To do: Lines below that hold the word "domain" must be copied in full.

┌─ Source material

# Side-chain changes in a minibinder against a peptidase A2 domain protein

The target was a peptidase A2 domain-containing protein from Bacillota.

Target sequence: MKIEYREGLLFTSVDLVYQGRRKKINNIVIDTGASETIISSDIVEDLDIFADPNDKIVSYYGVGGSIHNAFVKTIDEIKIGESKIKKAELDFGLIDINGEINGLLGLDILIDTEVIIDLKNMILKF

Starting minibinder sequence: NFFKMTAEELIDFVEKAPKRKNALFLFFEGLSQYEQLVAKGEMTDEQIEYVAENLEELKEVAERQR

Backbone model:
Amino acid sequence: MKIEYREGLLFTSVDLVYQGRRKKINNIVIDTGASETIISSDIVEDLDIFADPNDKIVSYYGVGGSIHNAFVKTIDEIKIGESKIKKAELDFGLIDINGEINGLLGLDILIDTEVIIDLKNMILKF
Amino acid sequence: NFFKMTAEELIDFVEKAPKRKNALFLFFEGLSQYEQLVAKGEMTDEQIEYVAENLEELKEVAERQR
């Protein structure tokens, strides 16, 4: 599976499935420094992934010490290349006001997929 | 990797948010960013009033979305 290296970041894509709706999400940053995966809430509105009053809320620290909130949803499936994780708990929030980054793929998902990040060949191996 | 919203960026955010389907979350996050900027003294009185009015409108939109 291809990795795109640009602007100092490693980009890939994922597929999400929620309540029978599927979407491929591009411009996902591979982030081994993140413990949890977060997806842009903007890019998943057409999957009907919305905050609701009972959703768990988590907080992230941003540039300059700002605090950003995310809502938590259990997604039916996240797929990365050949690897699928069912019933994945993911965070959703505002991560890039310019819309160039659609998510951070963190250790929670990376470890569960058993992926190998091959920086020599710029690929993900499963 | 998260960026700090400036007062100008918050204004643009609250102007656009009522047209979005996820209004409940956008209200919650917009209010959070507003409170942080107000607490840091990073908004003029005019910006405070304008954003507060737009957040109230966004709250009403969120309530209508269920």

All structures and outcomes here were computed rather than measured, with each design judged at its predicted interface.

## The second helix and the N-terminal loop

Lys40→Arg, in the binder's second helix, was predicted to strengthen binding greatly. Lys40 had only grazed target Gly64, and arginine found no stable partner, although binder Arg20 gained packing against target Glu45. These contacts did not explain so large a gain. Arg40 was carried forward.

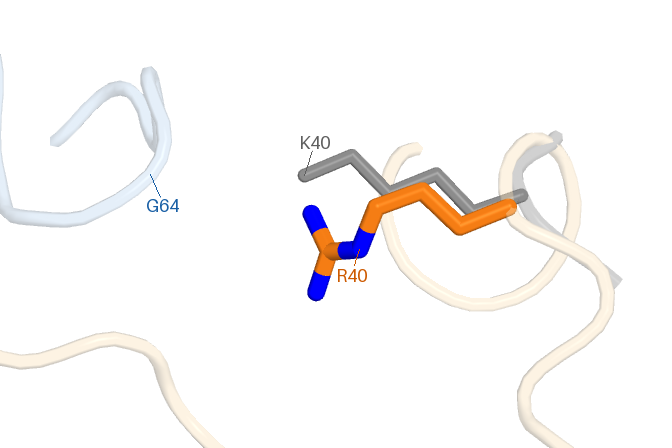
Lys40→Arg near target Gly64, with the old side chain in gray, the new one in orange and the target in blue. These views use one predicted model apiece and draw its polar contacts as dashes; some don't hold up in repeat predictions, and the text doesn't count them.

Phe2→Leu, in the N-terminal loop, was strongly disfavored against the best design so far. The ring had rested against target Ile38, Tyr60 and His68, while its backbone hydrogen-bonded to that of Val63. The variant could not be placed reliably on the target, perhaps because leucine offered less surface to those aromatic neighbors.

└─

Written response:
# Side-chain changes in a minibinder against a peptidase A2 domain protein
The target was a peptidase A2 domain-containing protein from Bacillota.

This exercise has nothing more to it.